Saad Abdulrahman

Personal information
- Born: 2 May 1985 (age 41) Doha, Qatar
- Nationality: Qatari
- Listed height: 6 ft 4 in (1.93 m)

Career information
- Playing career: 2005–2016
- Position: Point guard

Career history
- 2005–2007: Al-Sadd
- 2007–2010: Al-Rayyan
- 2011–2016: Al-Sadd

= Saad Abdulrahman =

Qatari basketball player (born 1985)

Saad Abdulrahman Ali (born 2 May 1985) is a former professional basketball player. He played for Al-Sadd of the Qatar Basketball League. He was also a member of the Qatar national basketball team.
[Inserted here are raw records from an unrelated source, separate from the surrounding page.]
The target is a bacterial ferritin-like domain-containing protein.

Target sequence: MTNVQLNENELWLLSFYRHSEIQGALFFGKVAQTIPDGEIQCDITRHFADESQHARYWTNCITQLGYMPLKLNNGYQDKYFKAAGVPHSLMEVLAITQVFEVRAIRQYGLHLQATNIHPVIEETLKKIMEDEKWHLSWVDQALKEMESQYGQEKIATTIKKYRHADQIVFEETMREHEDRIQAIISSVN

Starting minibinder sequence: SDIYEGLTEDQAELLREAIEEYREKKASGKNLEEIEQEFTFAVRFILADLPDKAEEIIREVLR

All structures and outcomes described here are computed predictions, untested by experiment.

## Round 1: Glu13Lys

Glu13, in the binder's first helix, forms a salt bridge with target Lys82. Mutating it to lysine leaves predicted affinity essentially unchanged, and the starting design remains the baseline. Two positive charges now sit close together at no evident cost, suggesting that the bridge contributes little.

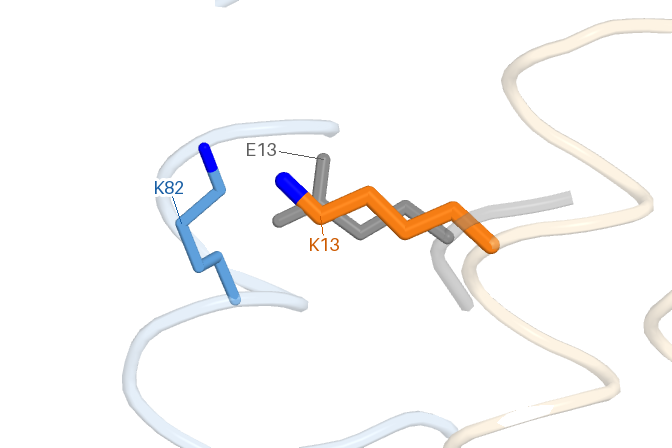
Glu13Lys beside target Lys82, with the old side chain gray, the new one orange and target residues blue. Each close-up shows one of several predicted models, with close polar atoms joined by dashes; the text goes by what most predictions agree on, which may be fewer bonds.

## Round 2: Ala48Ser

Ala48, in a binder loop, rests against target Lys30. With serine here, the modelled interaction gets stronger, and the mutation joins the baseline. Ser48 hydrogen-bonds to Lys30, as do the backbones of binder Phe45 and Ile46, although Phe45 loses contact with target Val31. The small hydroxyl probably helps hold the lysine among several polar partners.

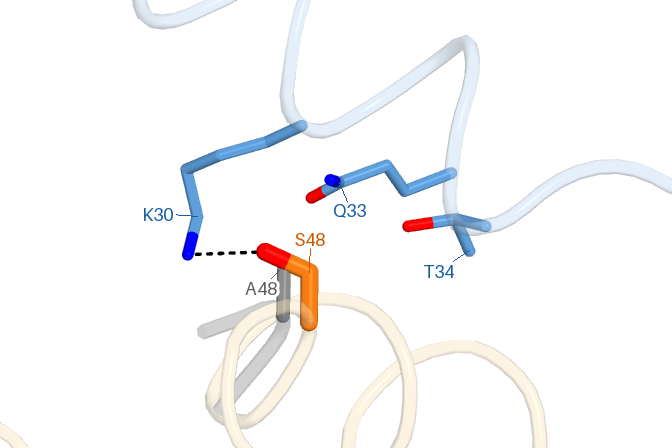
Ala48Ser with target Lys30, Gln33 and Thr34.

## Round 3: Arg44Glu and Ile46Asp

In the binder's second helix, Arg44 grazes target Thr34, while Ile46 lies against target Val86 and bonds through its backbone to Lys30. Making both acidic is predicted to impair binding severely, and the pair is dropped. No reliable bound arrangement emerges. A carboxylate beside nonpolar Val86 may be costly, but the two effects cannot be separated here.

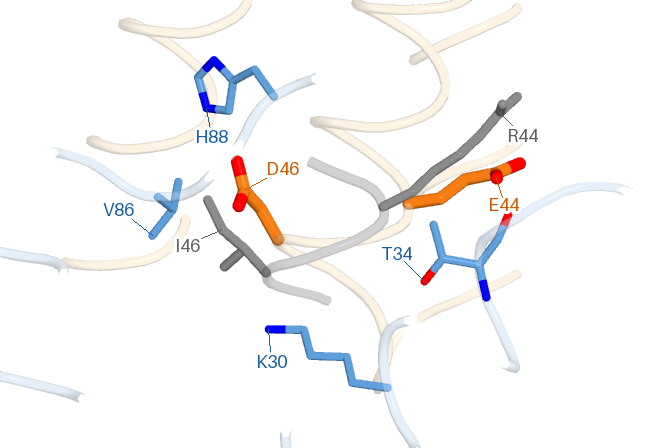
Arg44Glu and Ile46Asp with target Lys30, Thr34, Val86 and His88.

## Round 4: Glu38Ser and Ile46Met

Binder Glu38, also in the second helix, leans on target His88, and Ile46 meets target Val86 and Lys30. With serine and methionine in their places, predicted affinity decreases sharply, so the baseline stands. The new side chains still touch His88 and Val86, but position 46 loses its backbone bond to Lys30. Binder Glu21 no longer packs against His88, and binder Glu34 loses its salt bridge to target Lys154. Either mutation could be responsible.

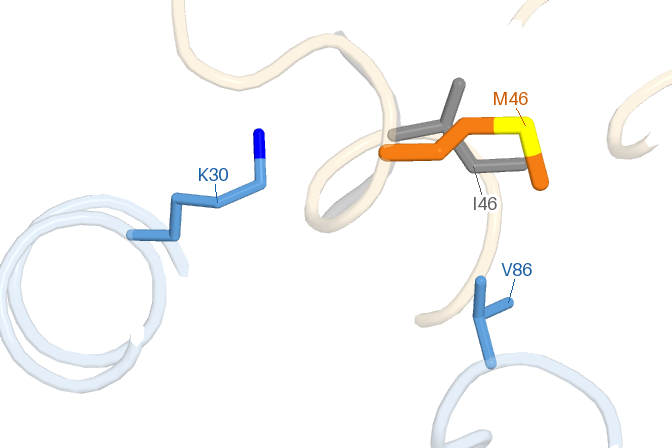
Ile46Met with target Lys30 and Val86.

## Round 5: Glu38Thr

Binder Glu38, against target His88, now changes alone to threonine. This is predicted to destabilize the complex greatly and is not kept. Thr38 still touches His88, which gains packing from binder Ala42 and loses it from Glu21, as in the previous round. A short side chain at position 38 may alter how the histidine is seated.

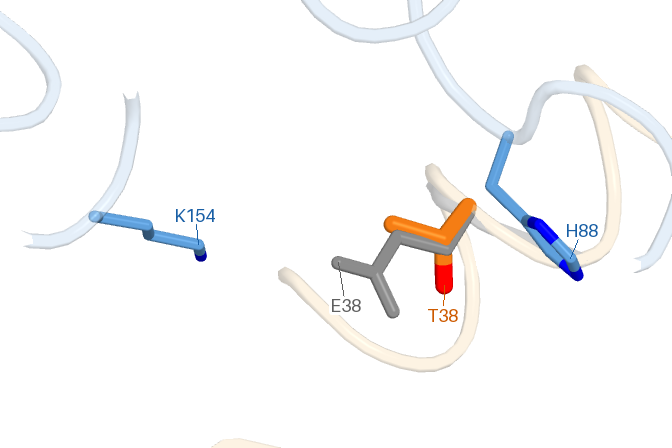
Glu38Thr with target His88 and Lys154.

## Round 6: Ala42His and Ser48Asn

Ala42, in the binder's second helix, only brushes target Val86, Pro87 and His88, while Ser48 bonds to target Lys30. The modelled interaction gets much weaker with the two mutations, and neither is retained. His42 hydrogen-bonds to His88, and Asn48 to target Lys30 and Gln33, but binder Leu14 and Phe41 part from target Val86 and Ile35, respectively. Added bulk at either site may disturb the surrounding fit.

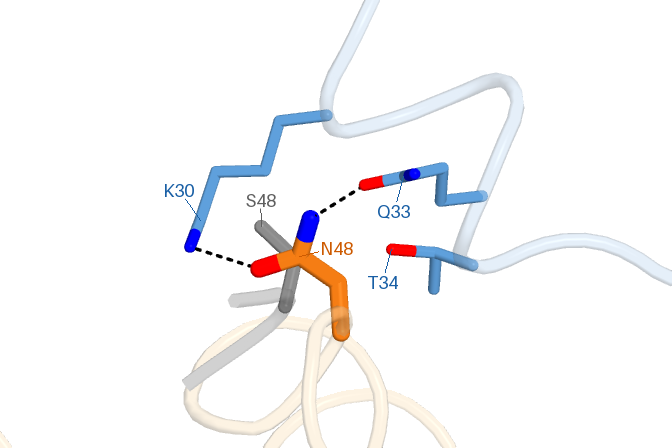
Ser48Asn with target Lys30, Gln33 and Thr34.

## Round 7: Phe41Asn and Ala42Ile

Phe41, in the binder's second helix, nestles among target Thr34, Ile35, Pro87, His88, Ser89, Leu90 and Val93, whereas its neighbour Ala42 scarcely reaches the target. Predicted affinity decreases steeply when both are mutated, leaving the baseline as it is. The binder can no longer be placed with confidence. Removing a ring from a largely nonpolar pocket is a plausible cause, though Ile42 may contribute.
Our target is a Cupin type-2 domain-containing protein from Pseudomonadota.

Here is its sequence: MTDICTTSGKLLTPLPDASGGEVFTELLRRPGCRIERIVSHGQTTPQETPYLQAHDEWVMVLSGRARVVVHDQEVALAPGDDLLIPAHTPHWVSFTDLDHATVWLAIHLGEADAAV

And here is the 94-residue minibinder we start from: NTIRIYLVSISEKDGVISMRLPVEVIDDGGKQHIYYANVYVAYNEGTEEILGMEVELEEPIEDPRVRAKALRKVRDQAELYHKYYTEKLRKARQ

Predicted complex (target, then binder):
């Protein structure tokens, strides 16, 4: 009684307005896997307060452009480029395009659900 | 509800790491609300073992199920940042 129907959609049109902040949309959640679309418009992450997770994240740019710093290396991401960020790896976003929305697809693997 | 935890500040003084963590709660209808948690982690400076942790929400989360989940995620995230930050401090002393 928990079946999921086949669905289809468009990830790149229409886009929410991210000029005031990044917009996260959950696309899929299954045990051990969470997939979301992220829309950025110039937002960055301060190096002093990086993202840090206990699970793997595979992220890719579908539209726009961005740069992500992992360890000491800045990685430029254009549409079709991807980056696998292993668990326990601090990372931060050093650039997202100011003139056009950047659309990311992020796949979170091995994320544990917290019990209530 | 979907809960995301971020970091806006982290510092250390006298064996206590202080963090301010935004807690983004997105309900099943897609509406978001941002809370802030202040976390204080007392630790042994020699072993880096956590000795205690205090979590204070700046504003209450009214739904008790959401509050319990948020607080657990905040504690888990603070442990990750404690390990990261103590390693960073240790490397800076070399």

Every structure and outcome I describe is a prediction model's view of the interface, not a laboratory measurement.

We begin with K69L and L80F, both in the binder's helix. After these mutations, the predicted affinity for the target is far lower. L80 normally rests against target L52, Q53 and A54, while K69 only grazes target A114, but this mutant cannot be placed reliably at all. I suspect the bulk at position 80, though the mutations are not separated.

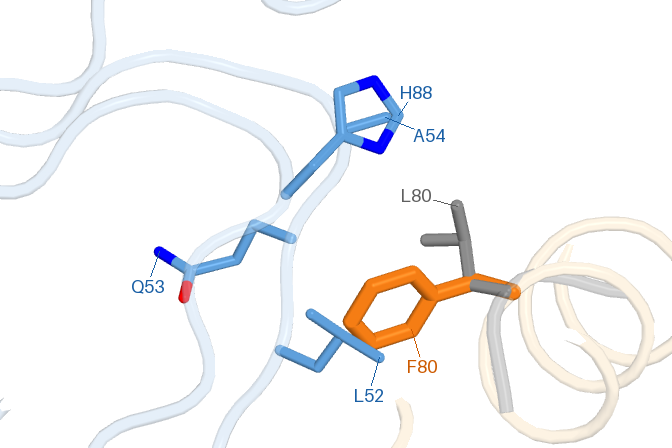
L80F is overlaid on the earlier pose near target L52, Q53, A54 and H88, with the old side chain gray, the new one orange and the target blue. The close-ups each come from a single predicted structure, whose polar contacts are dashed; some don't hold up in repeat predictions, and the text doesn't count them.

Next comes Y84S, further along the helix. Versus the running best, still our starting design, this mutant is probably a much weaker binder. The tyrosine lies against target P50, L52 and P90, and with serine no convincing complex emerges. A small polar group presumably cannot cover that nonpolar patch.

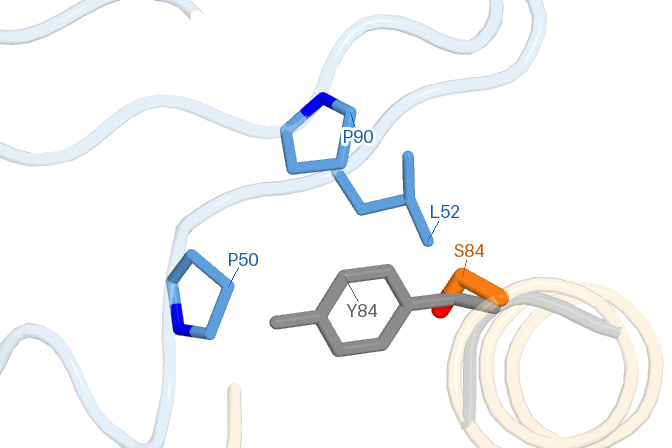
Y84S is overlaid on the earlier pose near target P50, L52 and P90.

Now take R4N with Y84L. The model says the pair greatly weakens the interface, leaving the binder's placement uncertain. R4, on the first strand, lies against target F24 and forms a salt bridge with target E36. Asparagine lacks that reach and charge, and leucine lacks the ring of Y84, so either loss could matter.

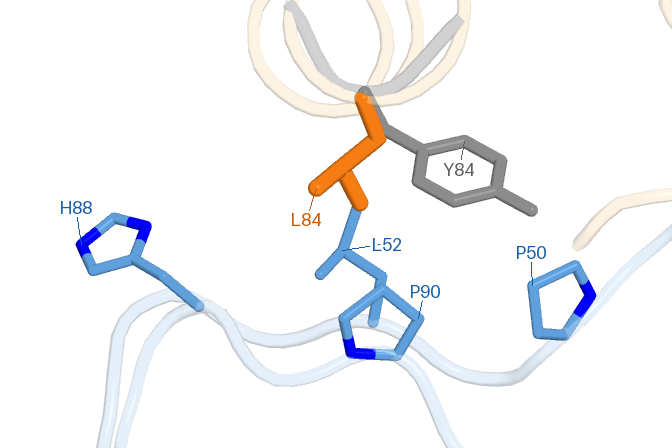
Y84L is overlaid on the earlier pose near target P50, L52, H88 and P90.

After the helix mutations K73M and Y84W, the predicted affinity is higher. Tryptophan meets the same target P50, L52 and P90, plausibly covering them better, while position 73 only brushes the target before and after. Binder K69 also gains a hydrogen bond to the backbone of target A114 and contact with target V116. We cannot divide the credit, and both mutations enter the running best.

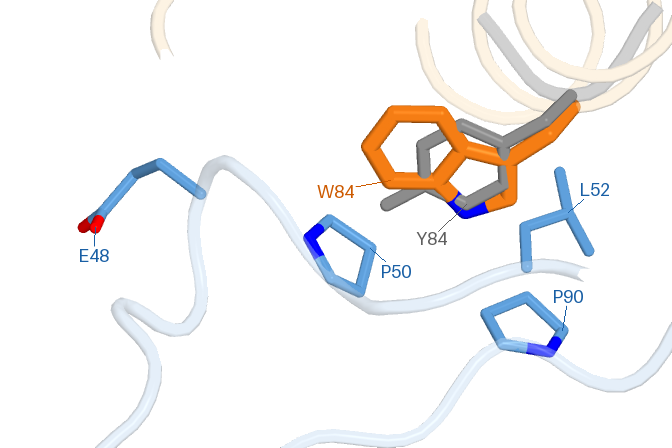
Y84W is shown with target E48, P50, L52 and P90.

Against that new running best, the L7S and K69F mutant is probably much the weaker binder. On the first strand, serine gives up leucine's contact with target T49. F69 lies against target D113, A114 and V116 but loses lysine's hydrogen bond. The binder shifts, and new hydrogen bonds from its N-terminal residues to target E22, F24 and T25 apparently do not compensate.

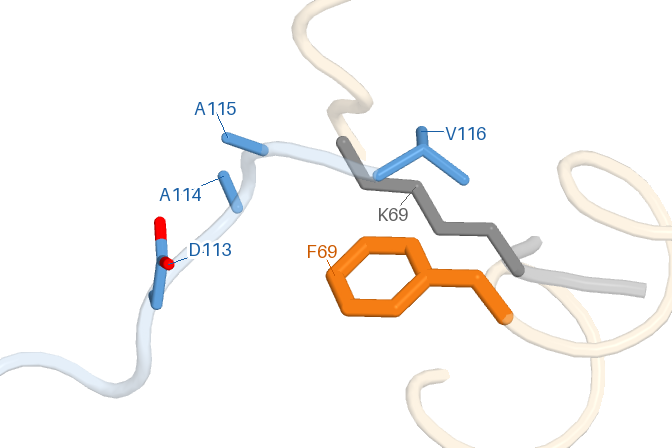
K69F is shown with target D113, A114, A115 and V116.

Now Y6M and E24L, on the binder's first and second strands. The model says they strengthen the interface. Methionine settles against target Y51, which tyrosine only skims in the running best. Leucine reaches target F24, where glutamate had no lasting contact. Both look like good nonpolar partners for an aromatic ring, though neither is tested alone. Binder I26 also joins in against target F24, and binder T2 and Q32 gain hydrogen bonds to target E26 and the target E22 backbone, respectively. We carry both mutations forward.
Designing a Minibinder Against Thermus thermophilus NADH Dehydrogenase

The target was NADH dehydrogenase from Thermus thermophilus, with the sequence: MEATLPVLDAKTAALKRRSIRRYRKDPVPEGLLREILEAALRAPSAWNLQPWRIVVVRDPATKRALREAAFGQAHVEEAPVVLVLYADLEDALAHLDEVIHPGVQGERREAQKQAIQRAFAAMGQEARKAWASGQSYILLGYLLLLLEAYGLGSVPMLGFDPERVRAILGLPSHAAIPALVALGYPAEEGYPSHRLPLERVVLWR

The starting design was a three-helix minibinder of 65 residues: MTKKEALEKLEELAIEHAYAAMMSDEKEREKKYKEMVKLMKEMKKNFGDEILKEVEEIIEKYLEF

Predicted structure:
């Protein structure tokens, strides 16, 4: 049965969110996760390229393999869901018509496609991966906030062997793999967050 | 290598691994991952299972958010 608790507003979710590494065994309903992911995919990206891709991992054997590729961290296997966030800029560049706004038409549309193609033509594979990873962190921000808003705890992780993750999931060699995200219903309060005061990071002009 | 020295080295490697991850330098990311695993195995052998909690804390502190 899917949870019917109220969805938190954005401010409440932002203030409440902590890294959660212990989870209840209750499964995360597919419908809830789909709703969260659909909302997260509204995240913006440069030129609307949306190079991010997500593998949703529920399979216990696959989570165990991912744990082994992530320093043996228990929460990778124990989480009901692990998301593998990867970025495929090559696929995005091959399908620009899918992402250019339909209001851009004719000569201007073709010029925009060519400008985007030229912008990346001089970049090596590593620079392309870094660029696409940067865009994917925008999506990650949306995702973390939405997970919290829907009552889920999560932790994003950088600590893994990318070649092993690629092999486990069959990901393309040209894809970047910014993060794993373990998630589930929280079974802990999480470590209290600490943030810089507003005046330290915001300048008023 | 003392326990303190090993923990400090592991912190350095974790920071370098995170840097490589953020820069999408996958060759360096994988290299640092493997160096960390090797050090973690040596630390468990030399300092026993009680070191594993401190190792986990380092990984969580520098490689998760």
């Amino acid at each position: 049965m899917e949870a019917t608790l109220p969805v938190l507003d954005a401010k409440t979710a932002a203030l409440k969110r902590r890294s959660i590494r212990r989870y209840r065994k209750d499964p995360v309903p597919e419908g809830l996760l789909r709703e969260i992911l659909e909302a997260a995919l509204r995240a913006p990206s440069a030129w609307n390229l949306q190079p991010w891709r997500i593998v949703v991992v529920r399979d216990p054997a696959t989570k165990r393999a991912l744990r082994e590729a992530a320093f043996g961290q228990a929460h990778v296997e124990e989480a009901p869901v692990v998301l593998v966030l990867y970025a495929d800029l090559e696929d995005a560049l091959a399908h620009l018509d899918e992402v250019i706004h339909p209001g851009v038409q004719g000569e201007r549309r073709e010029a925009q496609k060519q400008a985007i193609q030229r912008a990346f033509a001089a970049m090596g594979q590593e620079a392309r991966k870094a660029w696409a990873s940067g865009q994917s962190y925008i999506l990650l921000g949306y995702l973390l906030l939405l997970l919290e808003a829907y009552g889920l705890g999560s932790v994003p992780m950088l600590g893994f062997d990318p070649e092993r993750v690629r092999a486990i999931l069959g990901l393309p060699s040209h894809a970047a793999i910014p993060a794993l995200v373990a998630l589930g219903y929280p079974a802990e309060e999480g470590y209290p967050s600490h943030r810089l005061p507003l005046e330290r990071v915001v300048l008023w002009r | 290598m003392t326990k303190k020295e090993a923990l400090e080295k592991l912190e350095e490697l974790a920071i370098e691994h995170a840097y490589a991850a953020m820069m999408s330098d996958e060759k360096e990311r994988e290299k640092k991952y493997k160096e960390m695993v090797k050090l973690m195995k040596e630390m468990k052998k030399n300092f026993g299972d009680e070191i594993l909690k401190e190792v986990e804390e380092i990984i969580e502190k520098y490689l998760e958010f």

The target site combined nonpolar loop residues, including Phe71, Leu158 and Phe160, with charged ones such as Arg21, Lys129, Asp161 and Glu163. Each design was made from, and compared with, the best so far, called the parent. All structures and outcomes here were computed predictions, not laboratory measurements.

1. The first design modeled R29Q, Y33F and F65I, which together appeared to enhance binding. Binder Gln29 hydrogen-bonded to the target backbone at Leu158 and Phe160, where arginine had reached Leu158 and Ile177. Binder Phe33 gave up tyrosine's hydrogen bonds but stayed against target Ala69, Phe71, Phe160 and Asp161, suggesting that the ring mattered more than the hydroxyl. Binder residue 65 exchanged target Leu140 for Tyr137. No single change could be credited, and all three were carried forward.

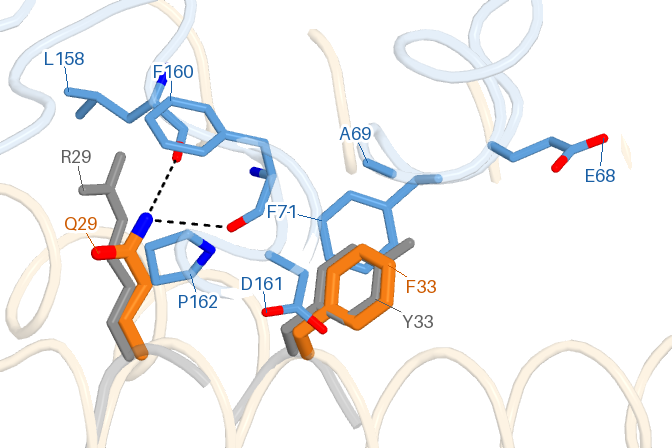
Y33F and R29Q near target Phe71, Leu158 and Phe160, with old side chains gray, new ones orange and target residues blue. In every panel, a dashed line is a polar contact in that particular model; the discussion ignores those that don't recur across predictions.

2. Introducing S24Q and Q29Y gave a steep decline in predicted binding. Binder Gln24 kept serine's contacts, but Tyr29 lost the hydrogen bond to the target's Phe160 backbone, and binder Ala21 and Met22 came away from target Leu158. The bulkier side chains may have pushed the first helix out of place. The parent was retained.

Saad competed for the Qatar national basketball team at the 2005 2007 and FIBA Asia Championship 2009. He also competed for Qatar at their only FIBA World Championship performance to date, in 2006, where he averaged 12.8 points and 2.4 assists per game.

In 2009, Abdulrahman had his best individual international tournament to date, averaging 17.8 points per game for the Qataris. He finished in the top ten leaders in points, minutes and steals per game en route to being named to the All-Tournament third team. However, despite his efforts, Qatar finished sixth in the tournament and failed to qualify for their second consecutive FIBA World Championship.